Collection entries
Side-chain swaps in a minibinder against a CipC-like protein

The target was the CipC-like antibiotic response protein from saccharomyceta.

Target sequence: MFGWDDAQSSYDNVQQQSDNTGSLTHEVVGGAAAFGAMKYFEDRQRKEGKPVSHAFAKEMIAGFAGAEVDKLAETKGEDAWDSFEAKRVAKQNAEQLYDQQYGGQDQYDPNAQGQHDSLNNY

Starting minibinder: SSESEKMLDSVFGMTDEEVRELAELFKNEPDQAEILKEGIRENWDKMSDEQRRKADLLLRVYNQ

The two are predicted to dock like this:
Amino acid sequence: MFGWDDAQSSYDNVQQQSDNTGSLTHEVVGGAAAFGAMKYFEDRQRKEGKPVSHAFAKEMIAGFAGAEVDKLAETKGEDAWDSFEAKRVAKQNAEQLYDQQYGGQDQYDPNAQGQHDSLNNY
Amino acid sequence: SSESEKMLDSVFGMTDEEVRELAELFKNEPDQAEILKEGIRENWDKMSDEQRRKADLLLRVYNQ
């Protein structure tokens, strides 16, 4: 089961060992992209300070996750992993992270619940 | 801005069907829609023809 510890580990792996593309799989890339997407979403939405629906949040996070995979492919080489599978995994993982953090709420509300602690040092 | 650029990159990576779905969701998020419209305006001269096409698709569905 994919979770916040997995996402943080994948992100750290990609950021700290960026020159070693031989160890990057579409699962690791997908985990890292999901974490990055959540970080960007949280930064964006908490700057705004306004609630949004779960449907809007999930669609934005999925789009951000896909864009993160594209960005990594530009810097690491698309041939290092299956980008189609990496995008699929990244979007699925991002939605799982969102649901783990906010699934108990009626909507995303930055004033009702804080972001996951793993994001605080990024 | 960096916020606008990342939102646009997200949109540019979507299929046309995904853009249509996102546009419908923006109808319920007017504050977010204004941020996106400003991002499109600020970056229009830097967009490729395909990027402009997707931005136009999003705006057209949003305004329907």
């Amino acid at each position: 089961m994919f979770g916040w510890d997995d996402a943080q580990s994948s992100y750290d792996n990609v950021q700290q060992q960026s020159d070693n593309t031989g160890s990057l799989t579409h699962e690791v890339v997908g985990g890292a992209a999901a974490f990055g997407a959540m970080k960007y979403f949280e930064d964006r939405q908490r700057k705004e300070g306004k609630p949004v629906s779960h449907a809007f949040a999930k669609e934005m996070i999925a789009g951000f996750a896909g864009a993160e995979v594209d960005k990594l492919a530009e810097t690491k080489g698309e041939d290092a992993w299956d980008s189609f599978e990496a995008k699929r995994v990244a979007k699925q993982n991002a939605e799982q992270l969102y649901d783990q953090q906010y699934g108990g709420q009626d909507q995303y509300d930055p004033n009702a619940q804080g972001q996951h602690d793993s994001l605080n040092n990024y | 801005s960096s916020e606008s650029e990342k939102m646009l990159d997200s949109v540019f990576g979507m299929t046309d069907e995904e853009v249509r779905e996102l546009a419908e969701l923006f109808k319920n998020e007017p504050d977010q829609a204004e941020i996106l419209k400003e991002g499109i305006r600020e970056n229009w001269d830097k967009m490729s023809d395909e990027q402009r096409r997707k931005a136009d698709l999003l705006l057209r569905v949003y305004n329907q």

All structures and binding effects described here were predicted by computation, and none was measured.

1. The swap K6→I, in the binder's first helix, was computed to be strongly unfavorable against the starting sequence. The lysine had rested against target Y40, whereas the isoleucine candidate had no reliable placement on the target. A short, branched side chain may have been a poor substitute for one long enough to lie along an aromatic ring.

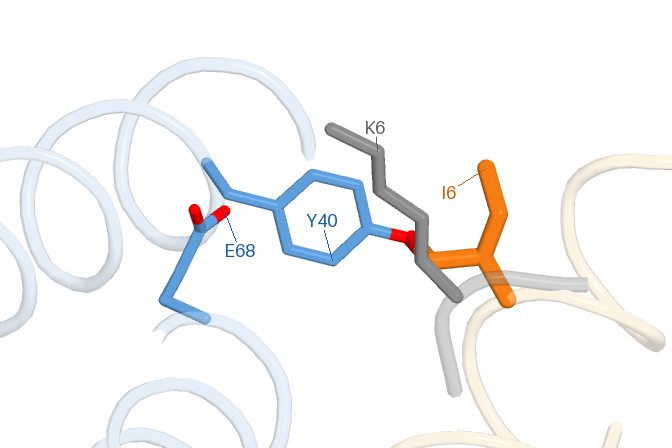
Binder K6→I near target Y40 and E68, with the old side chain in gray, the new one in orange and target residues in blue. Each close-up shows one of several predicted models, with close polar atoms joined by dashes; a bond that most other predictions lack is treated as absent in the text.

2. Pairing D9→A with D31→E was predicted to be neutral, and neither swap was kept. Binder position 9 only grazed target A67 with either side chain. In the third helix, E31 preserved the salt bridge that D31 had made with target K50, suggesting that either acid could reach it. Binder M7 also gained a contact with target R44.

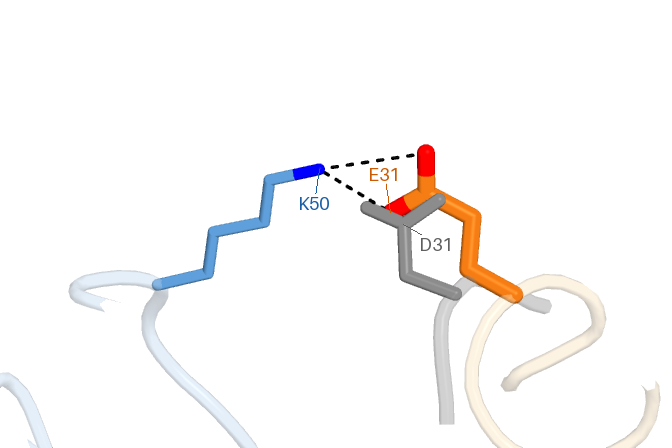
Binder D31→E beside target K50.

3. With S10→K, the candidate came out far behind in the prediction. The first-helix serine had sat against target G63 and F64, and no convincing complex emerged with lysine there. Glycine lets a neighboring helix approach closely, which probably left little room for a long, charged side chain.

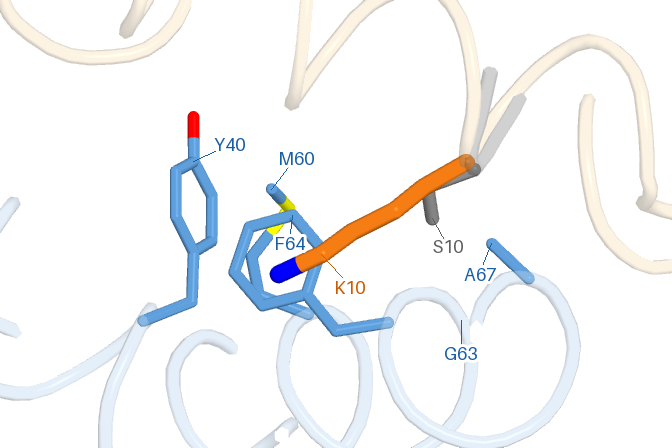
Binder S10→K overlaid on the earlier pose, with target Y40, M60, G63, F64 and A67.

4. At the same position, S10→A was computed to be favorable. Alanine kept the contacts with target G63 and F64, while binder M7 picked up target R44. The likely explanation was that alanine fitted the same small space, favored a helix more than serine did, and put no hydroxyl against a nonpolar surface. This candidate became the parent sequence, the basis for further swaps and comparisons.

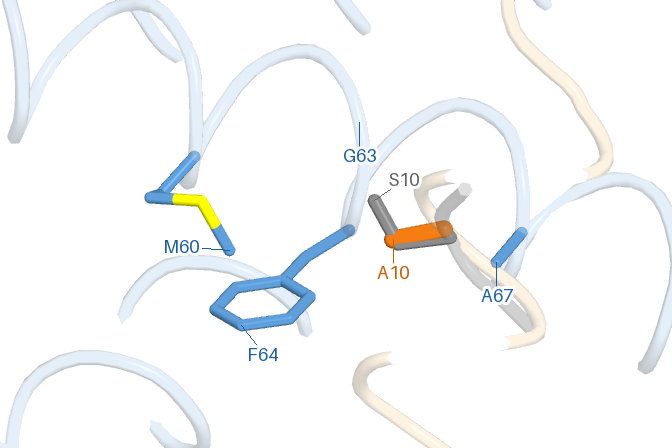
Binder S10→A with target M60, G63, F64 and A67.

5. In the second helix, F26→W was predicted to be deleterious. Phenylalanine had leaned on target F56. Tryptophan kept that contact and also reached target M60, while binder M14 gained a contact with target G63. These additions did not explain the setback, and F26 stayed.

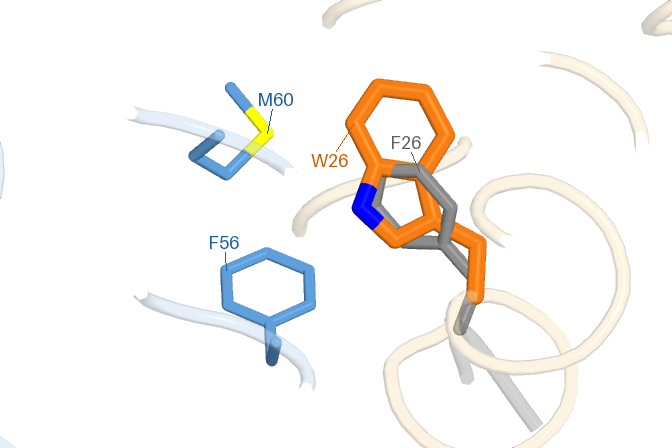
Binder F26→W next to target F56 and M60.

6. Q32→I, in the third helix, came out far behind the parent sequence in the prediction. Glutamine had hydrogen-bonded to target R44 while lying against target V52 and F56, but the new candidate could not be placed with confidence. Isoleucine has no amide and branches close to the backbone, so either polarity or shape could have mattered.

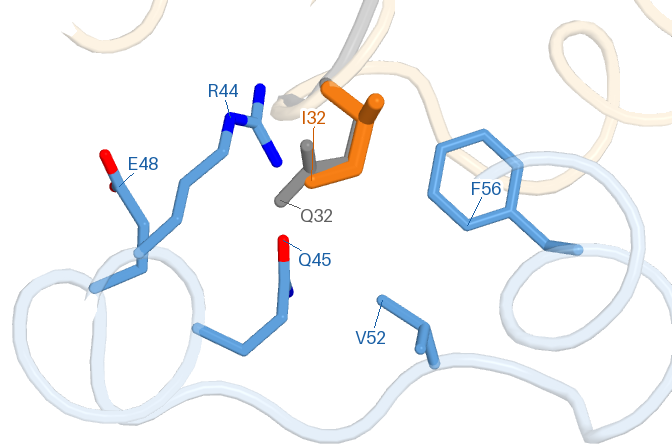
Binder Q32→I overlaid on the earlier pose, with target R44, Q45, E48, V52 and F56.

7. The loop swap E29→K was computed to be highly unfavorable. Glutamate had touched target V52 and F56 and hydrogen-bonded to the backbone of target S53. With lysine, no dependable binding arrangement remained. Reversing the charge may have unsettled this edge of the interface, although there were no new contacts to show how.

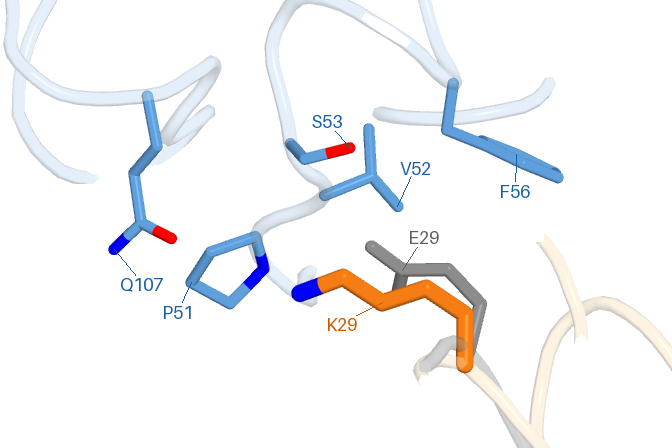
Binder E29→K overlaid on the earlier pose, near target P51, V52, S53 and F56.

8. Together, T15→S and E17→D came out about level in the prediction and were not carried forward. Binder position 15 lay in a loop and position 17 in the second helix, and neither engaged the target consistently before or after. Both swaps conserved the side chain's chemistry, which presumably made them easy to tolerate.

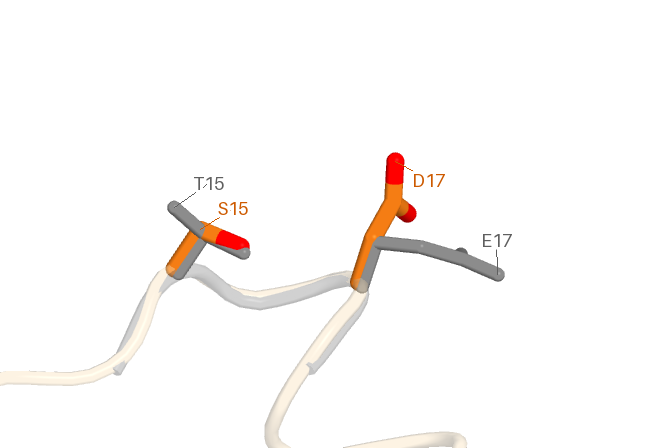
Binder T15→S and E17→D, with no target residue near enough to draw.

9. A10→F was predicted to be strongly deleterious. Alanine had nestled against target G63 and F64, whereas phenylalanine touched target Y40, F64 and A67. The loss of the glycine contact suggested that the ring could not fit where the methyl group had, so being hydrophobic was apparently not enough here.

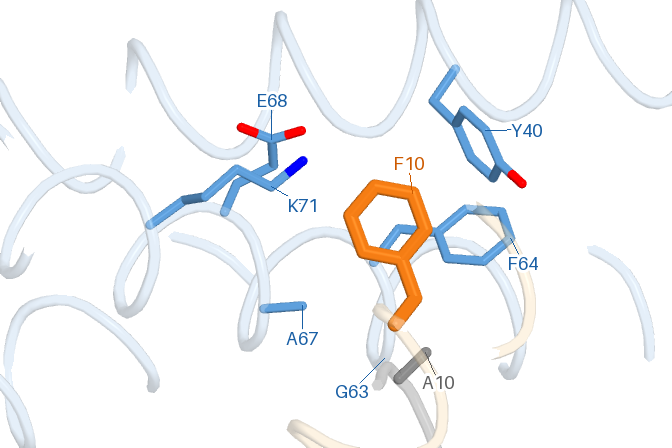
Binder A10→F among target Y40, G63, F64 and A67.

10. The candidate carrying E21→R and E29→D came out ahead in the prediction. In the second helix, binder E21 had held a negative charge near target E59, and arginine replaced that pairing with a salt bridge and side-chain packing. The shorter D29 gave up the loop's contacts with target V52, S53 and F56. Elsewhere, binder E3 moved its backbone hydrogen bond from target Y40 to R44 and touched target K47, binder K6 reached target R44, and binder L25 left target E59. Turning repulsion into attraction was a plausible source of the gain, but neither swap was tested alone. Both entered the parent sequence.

◆ Activity ◆
Copy only these lines from the records above, exactly: the one with "Binder S10→K overlaid", the one with "Binder S10→A with", and those between. Skip the pictures.

◆ Answer below ◆
Binder S10→K overlaid on the earlier pose, with target Y40, M60, G63, F64 and A67.

4. At the same position, S10→A was computed to be favorable. Alanine kept the contacts with target G63 and F64, while binder M7 picked up target R44. The likely explanation was that alanine fitted the same small space, favored a helix more than serine did, and put no hydroxyl against a nonpolar surface. This candidate became the parent sequence, the basis for further swaps and comparisons.

Binder S10→A with target M60, G63, F64 and A67.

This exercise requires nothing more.